Imo Monarch’s Kidnapping: Ransom Paid for Release, Not Police Intervention

Samuel Ohiri, the former chairman of the council of traditional rulers in Imo state, Nigeria, has revealed that his release from kidnappers was secured through the payment of a ransom, not through police intervention. The monarch was abducted from his residence in Orodo Mbaitoli LGA of Imo on January 6 and released after 13 days in captivity.

The Imo police command had claimed to have secured Ohiri’s freedom in collaboration with other security agencies. However, Ohiri, speaking with journalists, contradicted this claim.

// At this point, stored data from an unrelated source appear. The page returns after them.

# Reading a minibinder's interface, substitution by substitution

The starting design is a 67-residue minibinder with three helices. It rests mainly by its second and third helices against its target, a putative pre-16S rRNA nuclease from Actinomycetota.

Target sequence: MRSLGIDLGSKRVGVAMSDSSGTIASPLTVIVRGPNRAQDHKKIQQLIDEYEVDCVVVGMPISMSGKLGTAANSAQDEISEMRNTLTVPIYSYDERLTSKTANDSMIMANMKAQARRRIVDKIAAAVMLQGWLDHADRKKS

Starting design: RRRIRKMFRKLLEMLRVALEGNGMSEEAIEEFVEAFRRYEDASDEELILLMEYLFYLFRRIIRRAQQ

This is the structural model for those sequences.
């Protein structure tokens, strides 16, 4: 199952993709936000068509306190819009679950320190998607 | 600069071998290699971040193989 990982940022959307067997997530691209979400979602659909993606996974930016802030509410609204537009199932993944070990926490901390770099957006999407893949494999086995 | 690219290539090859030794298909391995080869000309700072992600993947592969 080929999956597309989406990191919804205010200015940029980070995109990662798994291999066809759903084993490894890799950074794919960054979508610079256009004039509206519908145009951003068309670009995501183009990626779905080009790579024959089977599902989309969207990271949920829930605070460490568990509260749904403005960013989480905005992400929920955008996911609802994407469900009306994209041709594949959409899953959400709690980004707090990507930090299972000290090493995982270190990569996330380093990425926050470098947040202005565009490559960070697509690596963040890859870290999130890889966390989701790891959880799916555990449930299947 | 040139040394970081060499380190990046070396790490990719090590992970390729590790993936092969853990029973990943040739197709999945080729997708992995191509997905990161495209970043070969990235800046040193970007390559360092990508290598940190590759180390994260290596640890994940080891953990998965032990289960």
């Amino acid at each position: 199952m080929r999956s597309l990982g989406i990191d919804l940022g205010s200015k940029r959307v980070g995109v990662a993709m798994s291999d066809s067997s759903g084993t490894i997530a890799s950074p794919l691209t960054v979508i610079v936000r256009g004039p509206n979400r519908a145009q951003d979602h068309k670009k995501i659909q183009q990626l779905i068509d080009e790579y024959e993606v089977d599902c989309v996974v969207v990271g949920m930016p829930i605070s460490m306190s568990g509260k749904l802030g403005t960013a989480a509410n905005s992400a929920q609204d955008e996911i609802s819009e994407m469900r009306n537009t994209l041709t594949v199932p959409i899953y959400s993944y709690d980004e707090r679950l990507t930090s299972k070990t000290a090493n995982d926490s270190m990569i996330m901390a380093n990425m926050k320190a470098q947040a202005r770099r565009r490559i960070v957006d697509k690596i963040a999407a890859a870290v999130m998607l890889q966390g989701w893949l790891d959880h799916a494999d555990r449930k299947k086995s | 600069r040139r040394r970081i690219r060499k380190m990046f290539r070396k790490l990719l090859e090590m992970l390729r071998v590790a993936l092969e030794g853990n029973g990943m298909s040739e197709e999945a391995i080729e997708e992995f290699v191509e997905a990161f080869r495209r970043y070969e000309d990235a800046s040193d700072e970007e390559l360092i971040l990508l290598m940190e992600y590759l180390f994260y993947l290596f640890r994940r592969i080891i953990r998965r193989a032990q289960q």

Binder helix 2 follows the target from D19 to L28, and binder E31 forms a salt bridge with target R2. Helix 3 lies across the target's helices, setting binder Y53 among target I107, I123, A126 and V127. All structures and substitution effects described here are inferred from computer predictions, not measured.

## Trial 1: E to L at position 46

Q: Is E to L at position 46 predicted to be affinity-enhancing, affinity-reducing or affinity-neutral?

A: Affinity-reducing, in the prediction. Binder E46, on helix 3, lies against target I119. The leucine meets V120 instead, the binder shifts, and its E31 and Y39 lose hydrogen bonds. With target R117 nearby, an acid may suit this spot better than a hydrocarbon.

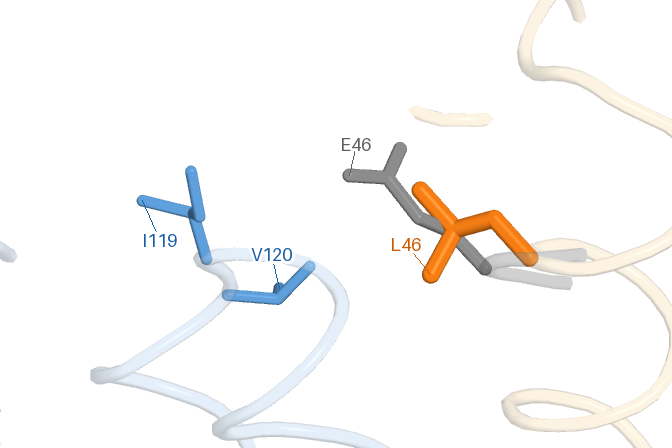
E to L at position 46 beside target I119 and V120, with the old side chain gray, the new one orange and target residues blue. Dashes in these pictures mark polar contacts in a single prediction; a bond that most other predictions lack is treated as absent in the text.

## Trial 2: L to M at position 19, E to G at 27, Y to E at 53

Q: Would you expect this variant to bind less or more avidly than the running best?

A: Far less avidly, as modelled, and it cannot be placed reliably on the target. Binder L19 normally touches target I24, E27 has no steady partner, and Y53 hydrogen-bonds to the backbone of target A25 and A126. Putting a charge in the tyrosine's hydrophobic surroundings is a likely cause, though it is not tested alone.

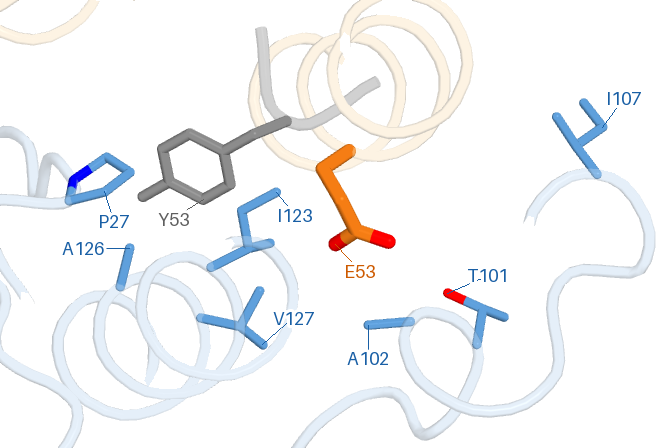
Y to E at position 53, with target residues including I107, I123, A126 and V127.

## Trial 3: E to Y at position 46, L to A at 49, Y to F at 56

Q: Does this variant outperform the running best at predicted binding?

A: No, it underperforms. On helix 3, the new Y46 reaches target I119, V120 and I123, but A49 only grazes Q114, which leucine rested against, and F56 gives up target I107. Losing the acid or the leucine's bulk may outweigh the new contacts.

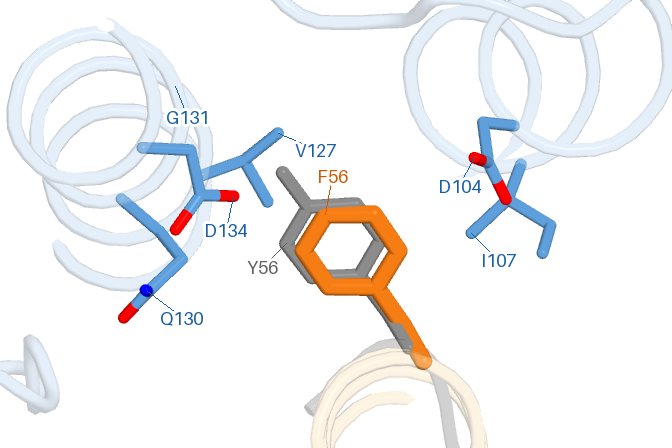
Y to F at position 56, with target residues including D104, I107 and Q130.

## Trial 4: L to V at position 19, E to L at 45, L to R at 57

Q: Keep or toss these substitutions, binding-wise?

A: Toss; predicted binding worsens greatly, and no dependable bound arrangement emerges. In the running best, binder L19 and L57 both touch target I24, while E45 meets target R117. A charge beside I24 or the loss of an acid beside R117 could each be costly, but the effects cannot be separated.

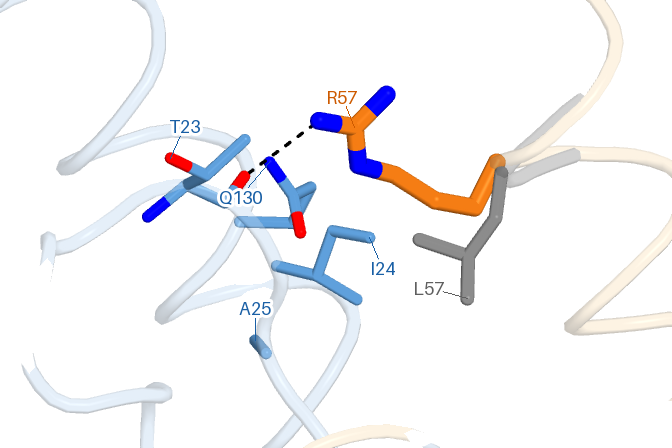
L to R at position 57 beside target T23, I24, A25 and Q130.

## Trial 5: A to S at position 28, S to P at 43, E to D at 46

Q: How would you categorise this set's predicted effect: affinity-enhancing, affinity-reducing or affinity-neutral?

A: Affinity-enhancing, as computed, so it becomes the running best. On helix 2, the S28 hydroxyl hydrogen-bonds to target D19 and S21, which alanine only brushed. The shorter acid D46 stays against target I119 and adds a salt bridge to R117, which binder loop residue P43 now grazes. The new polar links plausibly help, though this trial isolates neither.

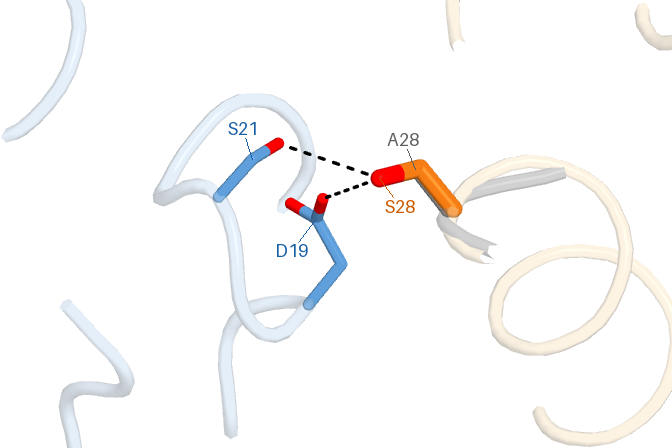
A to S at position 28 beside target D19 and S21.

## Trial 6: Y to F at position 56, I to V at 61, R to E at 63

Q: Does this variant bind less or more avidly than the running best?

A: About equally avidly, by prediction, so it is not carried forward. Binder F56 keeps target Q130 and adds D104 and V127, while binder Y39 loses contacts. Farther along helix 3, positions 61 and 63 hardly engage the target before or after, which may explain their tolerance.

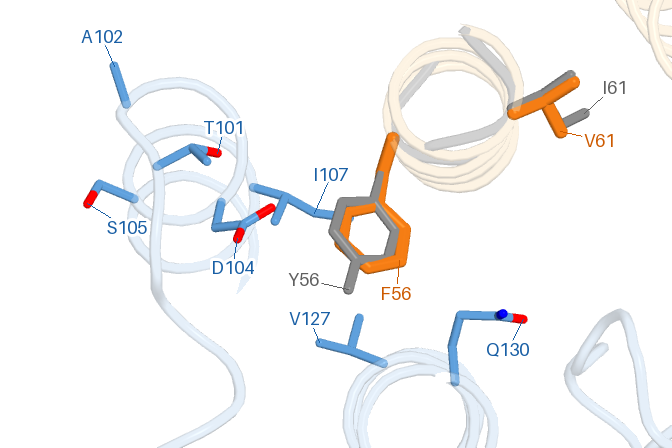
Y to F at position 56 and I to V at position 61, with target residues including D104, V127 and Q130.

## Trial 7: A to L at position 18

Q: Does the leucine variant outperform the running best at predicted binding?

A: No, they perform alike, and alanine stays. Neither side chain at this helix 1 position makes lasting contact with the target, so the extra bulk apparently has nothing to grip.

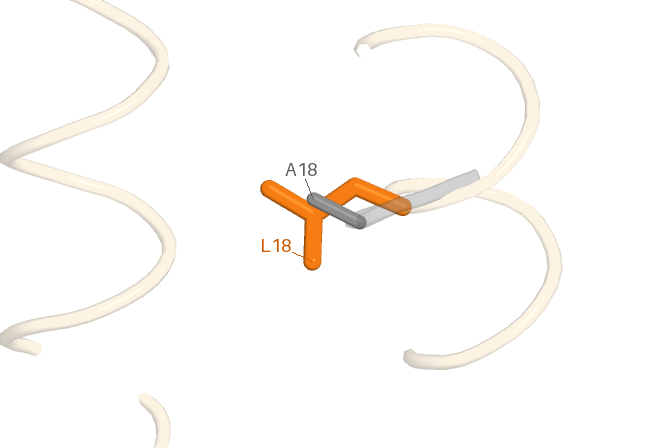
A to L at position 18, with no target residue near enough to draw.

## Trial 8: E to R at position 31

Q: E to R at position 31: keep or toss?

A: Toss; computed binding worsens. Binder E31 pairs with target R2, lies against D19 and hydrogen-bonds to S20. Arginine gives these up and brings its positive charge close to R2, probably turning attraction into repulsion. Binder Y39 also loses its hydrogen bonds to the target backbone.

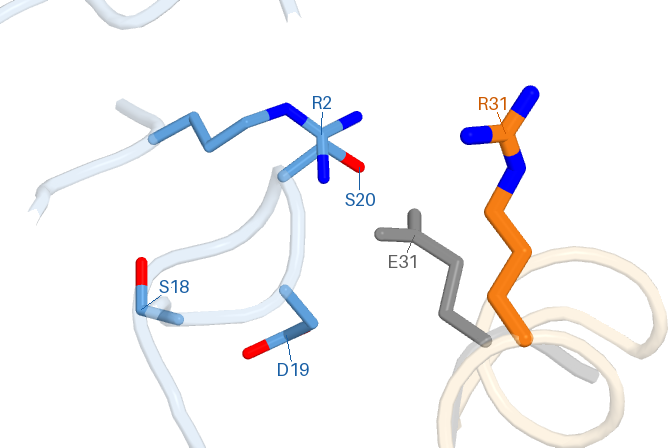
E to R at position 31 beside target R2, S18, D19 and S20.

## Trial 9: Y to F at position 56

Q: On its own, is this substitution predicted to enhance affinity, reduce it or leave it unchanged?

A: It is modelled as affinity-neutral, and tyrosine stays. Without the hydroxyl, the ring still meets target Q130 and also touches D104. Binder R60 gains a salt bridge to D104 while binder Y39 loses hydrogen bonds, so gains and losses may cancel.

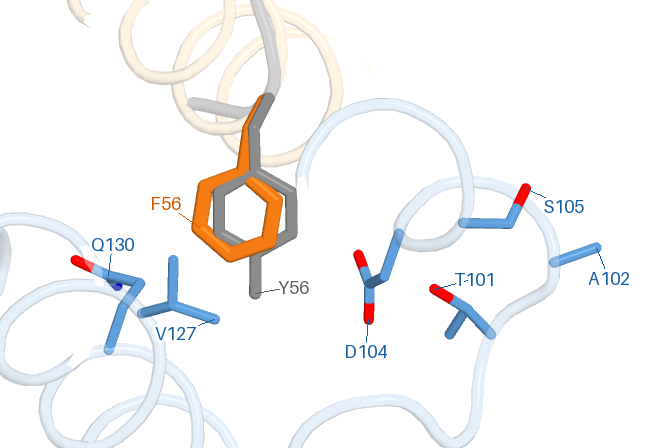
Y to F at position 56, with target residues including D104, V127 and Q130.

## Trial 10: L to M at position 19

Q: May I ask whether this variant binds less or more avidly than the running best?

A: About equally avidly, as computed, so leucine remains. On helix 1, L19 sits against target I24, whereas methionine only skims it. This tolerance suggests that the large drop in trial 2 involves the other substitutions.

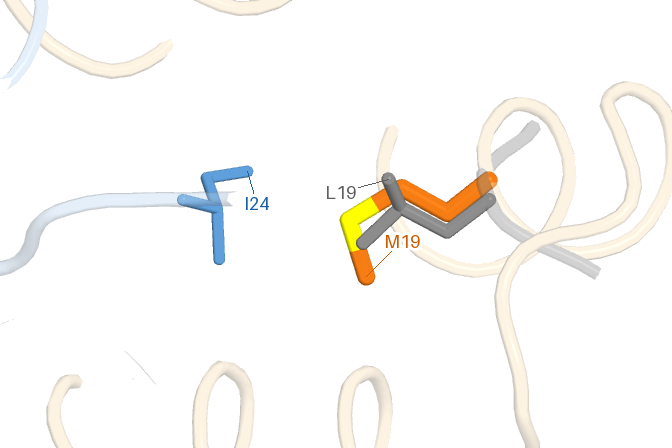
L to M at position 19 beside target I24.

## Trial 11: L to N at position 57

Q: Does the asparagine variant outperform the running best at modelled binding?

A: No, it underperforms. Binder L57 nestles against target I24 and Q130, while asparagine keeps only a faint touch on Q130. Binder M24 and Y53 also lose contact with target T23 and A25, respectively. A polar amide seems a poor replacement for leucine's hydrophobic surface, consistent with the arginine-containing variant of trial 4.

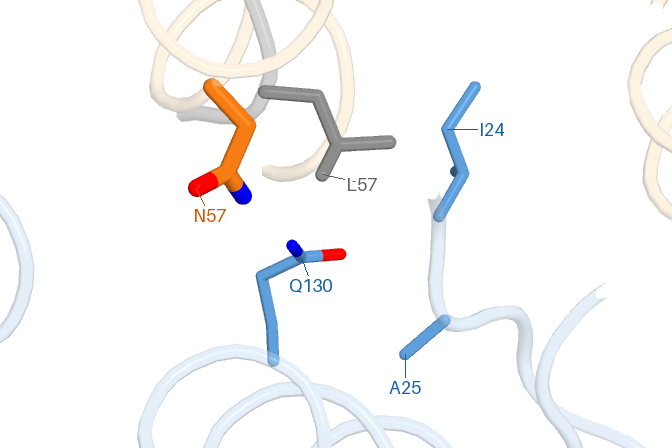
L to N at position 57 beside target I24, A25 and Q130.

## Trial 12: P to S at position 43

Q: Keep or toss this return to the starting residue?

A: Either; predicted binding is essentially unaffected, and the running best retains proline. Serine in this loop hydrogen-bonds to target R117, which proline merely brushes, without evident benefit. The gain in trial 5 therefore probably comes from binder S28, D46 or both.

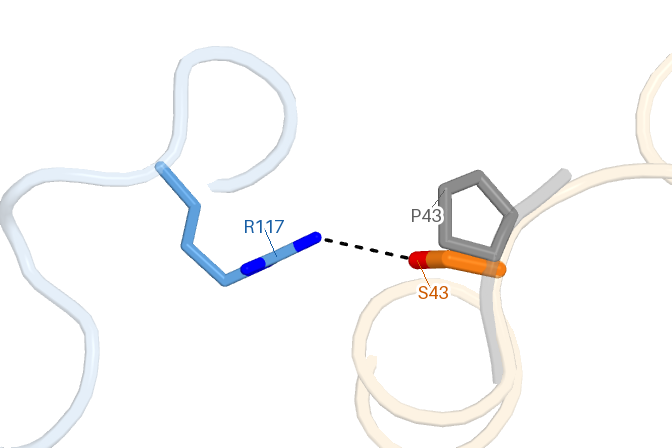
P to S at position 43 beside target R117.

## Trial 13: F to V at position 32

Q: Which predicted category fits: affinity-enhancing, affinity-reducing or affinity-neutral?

He acknowledged that while the police might have made efforts towards his release, they did not play any direct role in his actual release.

Ohiri detailed his harrowing experience, stating that he was initially kept in an uncompleted building before being moved to another location. During his captivity, he “saw hell” and noted that the kidnappers expressed clear animosity towards traditional rulers and politicians. He recounted that it was only after the payment of the first and second ransoms that he was released.

The kidnappers eventually took him and another victim to Eziama Obiato, a community in Mbaitoli LGA, along the Owerri-Onitsha expressway. From there, Ohiri found his way back to Owerri, where he was reunited with his people.

In his statement, Ohiri appealed to all traditional rulers in Imo and the South-East to adhere to the traditional norms and values of Ndigbo as custodians of tradition. His kidnapping and subsequent release highlight the ongoing challenges of security and kidnapping in Nigeria.